Published on 2012-11-03 23:15:46 +0000
Michael Brunton-Spall by Adewale Oshineye
Michael Brunton-Spall by Adewale Oshineye

I was lucky enough to give the keynote at FP Days Cambridge last week, where I was able to wax enthusiastically about functional programming and the future of software development.

The slides themselves are up on SpeakerDeck, and there’s a video that will be coming out in a few months.  In the meantime here’s a very brief overview of my thoughts.

One of my concerns when I was asked, was that I felt that the functional community can be a little over focused on the academic.  This isn’t actually necessarily true, but because it’s a preconceived notion for myself (and other developers), it can be difficult to break.

My talk was therefore aimed at talking about how functional languages have a role as pragmatic languages, what that actually means, and why it’s important.

Pragmatism

Before we can define what being pragmatic means to functional languages, we need to work out what pragmatic actually means.

I believe that Pragmatism is about being very short termed, very results focused and caring about simplicity.  Pragmatism can be summed up by a few choice slogans, “Released Code > Perfect Code” and “Move fast and break stuff”.

Functional languages have a bad reputation for being the result of too much academia over pragmatism, terms like Applicative Functor, Currying and of course Monads mean that your average web developer gets turned off straight away and goes back to using Python, Ruby or PHP, where they can just get stuff done.

But languages such as Clojure, Scala have a number of features that can really help your pragmatic coding.  Features like Immutability, no null values and functional building blocks like map, filter and so forth all lead to significantly more readable code.

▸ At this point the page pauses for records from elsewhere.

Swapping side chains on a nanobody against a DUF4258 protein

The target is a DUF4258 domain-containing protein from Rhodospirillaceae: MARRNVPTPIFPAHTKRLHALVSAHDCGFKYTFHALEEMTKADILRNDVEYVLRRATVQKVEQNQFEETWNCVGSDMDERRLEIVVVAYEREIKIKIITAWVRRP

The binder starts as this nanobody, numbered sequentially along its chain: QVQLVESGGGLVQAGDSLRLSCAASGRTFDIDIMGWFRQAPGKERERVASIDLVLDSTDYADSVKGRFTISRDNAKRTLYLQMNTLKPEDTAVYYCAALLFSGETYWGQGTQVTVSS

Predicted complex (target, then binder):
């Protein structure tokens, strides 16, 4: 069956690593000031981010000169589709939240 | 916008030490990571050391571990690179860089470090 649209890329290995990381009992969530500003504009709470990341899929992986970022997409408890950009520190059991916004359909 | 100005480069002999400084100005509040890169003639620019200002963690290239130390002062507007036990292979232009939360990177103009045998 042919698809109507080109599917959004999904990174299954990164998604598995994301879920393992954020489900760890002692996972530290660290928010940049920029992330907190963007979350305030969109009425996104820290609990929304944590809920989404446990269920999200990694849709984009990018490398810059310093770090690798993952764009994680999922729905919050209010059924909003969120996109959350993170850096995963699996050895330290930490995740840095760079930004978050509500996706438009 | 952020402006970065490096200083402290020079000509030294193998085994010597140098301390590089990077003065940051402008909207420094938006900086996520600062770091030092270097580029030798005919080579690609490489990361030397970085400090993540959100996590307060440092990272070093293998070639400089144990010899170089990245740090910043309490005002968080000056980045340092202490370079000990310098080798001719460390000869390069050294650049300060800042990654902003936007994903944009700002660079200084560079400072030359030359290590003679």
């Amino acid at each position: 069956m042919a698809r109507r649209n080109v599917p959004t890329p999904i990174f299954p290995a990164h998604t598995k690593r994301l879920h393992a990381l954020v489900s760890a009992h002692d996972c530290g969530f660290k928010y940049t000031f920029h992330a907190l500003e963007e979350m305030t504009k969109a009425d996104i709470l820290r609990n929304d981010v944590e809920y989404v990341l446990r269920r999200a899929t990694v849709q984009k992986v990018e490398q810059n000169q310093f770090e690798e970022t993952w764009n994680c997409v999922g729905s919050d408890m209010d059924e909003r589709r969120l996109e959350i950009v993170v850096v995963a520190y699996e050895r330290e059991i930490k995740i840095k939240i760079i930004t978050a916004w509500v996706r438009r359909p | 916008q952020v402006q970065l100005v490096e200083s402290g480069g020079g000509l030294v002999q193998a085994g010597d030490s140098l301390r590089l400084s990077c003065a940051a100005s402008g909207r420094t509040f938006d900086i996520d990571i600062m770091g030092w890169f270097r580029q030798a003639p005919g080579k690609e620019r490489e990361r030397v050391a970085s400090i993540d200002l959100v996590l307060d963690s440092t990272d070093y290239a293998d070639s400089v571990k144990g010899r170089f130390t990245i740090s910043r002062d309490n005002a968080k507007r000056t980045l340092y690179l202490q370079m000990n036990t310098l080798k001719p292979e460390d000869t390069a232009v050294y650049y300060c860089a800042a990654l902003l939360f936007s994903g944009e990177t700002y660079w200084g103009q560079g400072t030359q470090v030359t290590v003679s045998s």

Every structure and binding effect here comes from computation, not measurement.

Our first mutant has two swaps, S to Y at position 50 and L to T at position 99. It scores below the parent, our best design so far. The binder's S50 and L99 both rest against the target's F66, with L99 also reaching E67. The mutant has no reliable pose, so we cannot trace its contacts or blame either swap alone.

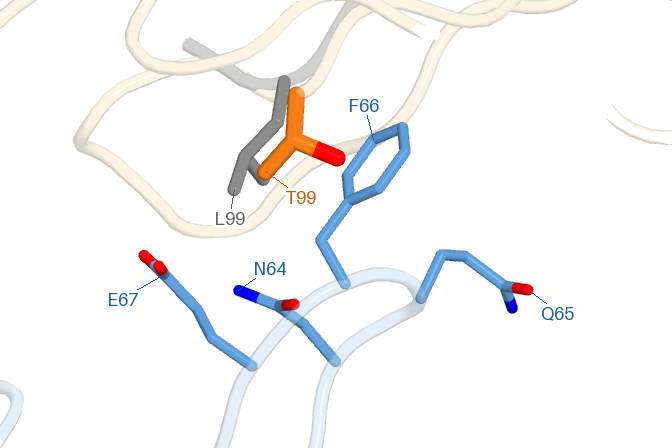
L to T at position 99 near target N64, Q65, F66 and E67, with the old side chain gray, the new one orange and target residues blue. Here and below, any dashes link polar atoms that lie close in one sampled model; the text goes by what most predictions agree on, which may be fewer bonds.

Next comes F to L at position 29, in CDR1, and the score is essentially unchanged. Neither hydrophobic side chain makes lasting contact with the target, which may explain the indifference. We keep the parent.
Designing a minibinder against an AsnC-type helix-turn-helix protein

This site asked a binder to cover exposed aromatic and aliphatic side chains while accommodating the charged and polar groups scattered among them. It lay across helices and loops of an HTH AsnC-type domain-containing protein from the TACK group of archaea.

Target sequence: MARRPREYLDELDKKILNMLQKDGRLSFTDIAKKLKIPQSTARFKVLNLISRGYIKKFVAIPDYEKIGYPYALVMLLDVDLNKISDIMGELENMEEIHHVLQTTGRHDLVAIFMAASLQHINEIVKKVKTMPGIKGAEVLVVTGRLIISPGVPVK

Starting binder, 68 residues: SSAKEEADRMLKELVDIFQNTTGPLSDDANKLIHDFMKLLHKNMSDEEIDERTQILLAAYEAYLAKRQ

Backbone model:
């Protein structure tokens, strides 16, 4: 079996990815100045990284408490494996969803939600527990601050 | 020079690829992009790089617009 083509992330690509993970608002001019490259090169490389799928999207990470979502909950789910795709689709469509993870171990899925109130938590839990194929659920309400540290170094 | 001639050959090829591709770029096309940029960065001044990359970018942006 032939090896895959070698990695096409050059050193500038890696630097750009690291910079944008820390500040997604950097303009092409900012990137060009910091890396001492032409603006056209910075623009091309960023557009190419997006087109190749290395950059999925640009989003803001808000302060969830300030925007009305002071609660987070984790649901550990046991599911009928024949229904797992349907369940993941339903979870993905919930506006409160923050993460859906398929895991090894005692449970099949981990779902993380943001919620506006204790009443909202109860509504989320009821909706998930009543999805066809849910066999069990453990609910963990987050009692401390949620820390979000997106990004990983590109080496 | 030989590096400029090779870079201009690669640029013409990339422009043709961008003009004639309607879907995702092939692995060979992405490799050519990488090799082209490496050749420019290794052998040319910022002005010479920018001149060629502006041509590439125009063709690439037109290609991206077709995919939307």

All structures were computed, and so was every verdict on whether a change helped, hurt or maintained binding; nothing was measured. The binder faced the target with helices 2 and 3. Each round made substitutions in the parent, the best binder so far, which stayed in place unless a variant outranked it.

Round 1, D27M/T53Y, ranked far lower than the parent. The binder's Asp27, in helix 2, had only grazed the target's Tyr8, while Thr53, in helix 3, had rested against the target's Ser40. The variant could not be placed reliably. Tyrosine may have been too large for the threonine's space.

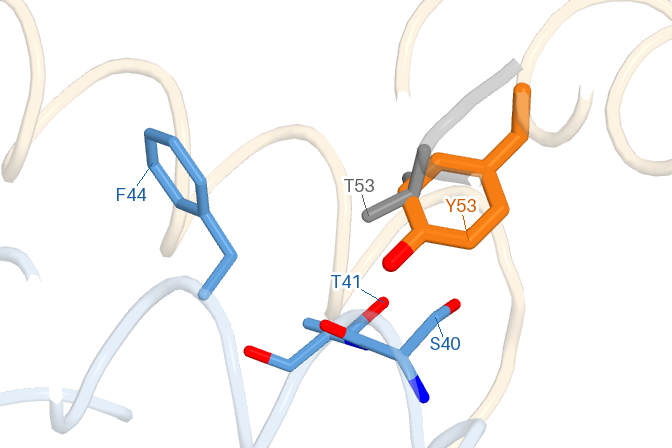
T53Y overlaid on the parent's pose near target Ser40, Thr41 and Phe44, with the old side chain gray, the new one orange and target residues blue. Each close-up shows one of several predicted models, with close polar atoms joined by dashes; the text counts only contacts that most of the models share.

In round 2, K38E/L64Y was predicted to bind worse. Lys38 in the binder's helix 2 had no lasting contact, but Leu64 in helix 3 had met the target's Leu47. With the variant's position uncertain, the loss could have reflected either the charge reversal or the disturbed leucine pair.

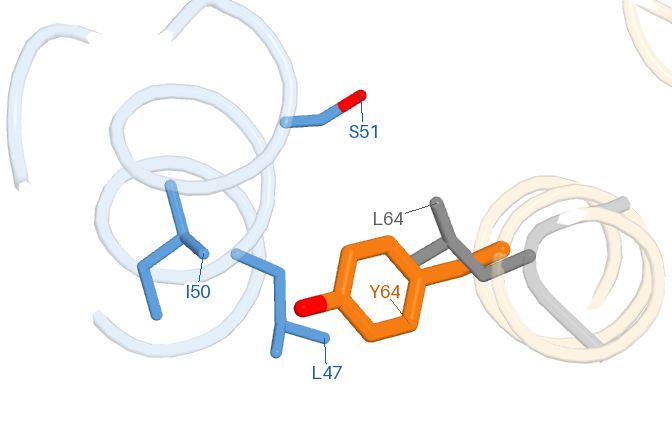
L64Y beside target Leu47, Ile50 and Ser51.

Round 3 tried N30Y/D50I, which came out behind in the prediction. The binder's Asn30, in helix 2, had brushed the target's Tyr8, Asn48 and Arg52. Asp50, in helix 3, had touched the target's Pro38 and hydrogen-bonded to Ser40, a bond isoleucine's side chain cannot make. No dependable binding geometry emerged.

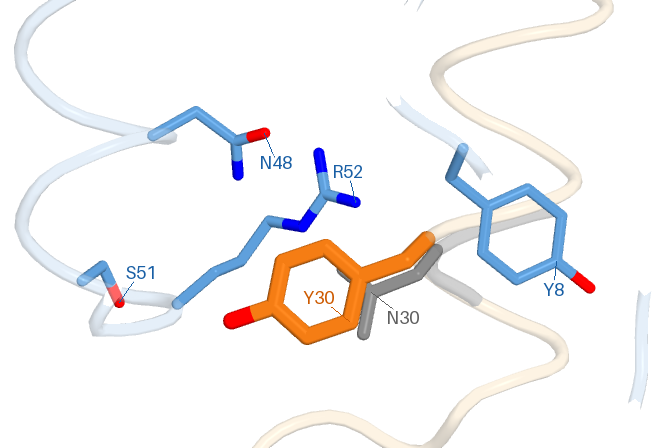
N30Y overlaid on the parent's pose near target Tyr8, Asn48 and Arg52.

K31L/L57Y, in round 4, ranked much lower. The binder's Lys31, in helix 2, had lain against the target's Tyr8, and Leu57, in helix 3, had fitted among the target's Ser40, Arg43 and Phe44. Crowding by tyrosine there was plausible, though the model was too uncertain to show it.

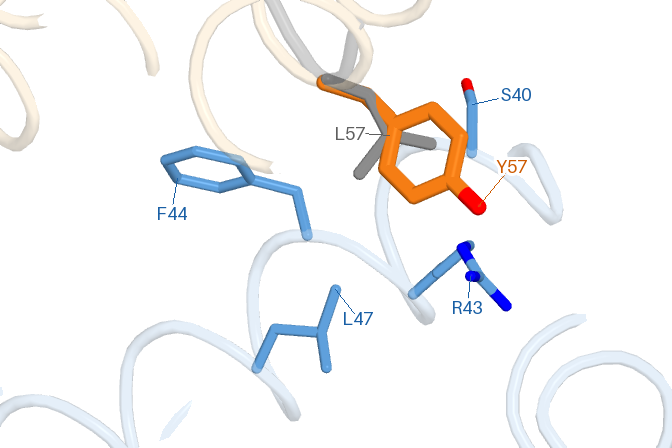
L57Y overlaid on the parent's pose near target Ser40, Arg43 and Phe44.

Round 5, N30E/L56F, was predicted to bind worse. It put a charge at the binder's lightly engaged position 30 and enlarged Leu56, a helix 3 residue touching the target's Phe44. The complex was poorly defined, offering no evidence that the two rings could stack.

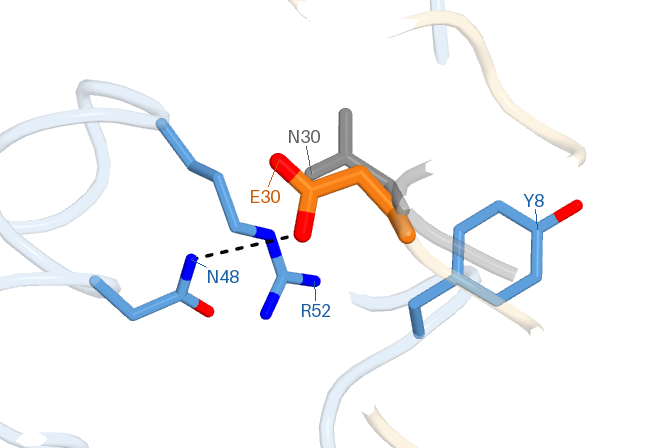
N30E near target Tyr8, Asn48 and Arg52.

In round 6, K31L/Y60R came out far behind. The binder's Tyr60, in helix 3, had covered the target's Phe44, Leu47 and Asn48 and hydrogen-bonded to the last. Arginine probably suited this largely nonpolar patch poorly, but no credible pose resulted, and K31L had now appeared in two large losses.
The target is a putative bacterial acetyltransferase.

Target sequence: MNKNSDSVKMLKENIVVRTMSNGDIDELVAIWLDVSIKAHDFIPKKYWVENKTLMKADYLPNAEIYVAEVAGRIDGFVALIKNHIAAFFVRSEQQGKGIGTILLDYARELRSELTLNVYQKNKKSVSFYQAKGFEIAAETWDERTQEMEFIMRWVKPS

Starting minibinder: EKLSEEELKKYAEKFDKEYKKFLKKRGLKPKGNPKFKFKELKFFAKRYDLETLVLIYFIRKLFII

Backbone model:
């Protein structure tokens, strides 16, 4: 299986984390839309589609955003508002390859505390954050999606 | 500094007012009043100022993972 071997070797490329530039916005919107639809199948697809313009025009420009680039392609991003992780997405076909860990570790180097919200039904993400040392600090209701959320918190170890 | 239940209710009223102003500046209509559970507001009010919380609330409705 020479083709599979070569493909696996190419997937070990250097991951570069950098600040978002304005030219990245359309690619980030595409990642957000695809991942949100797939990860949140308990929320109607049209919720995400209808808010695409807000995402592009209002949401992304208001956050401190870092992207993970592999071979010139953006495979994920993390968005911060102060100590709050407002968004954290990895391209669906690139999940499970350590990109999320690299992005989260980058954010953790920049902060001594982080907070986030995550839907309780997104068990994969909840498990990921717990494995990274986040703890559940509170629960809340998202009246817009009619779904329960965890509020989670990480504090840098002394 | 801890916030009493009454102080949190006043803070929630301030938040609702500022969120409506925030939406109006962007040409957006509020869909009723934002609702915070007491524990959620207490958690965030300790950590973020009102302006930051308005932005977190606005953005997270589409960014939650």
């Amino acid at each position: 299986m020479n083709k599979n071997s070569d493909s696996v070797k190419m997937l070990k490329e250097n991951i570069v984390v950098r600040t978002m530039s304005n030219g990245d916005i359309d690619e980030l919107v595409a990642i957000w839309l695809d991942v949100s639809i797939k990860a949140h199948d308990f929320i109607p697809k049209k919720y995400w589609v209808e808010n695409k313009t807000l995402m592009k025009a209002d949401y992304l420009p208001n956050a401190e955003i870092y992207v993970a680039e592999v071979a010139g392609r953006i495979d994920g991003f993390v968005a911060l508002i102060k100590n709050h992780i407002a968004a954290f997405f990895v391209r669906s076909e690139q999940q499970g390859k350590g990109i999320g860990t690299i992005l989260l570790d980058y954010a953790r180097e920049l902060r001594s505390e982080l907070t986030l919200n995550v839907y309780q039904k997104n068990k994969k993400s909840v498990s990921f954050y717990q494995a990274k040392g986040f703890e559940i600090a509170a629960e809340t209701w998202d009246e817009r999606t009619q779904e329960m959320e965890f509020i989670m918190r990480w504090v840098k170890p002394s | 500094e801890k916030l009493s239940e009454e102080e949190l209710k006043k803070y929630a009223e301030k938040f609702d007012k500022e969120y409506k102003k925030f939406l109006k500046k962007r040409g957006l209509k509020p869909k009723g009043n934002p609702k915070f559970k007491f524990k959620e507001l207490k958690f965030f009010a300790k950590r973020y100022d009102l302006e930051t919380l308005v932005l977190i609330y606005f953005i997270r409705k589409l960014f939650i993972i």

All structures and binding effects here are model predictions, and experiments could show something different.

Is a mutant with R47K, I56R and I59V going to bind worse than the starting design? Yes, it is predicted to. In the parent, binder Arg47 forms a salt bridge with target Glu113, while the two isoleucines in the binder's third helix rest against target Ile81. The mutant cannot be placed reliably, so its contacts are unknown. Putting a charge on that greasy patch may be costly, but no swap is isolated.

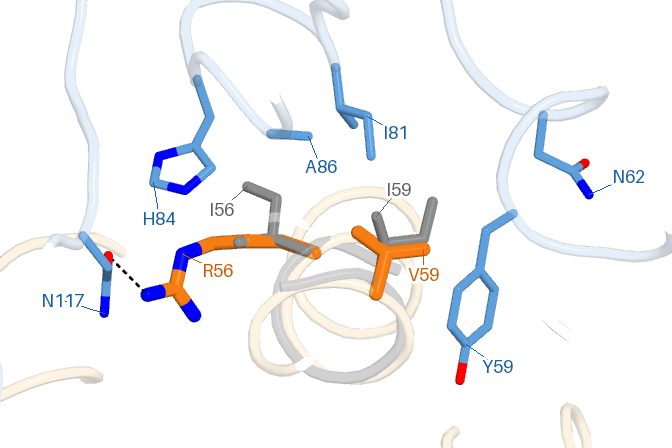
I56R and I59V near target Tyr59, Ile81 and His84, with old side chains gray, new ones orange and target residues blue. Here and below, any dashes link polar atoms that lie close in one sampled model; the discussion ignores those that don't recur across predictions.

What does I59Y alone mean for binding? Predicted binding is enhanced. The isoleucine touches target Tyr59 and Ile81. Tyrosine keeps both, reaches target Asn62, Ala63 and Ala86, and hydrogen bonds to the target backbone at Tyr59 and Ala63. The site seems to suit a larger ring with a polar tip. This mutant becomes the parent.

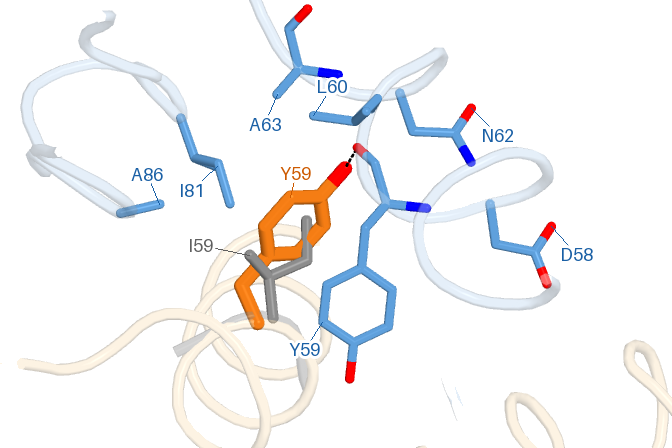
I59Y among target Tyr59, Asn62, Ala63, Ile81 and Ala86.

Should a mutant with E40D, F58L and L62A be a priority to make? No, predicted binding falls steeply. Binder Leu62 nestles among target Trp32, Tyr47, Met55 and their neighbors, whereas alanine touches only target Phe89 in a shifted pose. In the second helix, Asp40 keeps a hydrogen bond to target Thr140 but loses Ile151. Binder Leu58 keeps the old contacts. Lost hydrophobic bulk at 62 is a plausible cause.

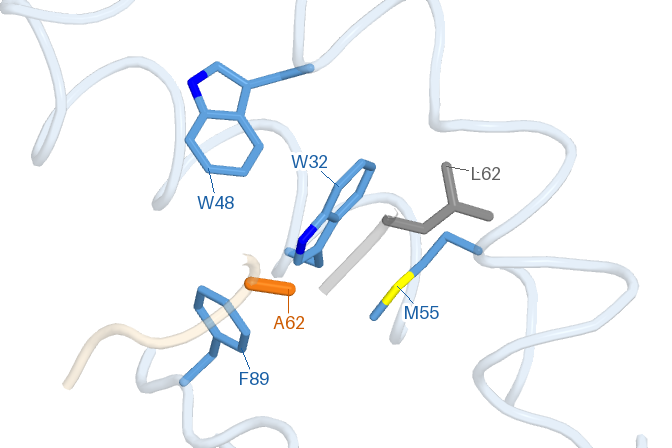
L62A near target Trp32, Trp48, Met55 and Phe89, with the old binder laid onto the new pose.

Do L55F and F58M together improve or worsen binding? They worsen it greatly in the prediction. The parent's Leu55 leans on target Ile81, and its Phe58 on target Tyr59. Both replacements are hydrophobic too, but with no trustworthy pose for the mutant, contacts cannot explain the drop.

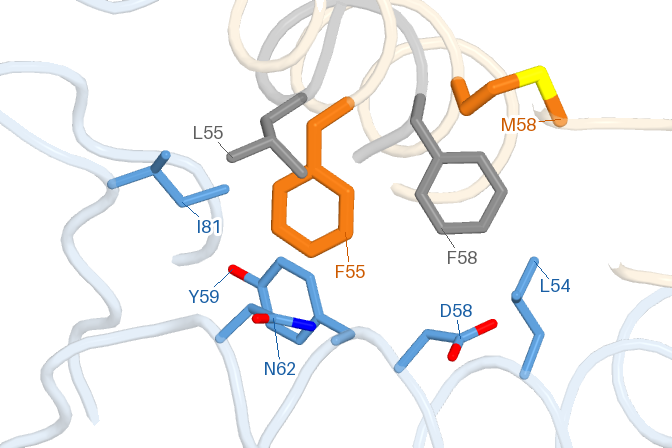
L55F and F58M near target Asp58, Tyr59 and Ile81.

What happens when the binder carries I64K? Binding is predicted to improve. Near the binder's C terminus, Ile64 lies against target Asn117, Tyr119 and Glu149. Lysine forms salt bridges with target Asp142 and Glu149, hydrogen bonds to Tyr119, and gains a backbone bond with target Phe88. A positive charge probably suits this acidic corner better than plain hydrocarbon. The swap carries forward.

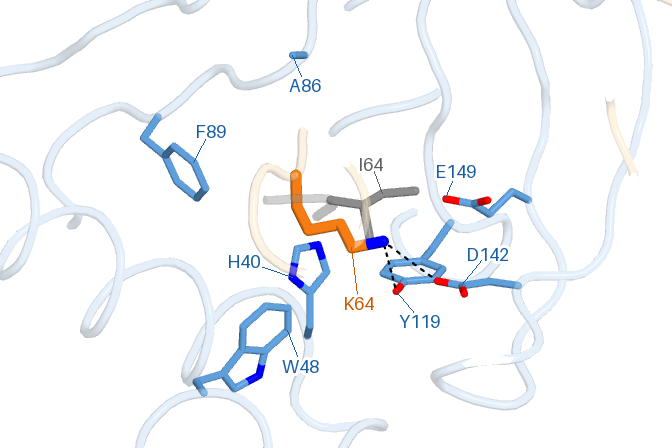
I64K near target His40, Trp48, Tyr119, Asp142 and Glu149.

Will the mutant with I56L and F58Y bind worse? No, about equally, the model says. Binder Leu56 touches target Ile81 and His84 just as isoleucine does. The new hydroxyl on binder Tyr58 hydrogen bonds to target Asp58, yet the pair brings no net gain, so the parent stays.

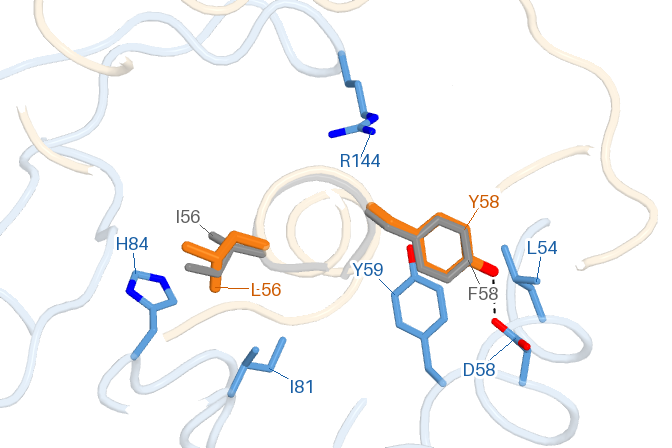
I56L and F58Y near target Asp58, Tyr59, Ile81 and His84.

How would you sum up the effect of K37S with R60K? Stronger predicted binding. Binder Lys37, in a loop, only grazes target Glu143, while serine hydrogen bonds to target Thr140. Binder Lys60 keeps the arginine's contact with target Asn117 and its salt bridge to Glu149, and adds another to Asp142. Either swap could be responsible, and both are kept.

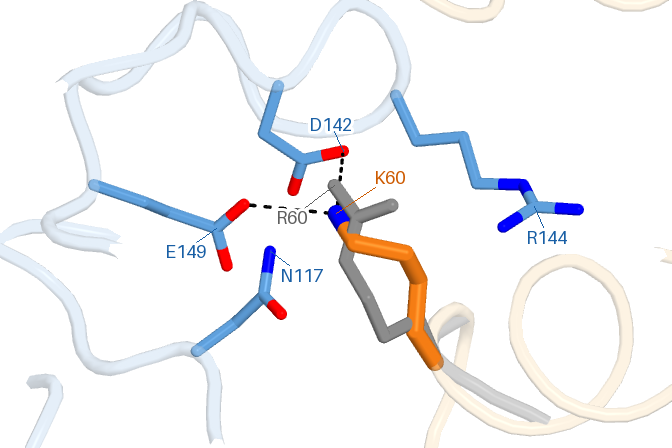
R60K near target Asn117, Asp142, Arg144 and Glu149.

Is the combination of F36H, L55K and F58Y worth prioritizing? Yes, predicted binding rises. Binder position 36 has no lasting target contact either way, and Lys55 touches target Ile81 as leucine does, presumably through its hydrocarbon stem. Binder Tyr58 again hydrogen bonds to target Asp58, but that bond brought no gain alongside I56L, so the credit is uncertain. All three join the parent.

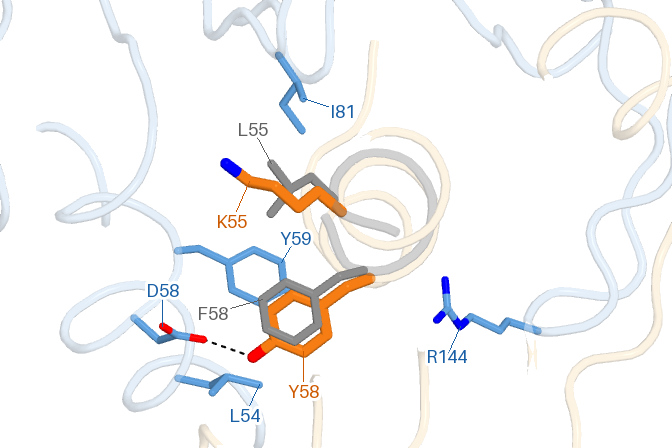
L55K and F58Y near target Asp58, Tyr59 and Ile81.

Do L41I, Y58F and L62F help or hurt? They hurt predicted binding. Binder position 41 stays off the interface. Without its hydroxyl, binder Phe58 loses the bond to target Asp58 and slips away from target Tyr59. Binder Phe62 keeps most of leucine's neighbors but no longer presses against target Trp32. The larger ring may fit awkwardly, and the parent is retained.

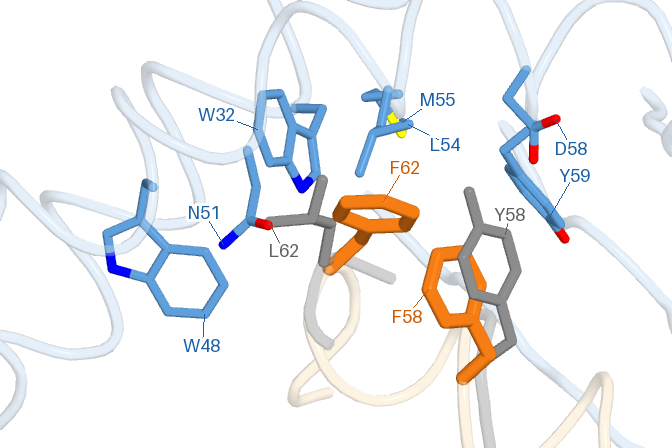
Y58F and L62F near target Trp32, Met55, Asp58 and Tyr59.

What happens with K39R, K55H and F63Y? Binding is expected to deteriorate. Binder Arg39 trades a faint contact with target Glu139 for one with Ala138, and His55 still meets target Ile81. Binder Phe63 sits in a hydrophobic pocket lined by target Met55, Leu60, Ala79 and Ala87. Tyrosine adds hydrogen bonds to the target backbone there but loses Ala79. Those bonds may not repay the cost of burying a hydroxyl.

These features all lead towards fewer lines of code, and a clarity of intent on each line, which helps to make the code far more maintainable.  When you come back to any given bit of code it will be far clearer what you intended to do at the time, and the code is more localised into a small readable area.

If this interests you I suggest you try Scala or Clojure on something like AppEngine or Heroku and take it for a spin.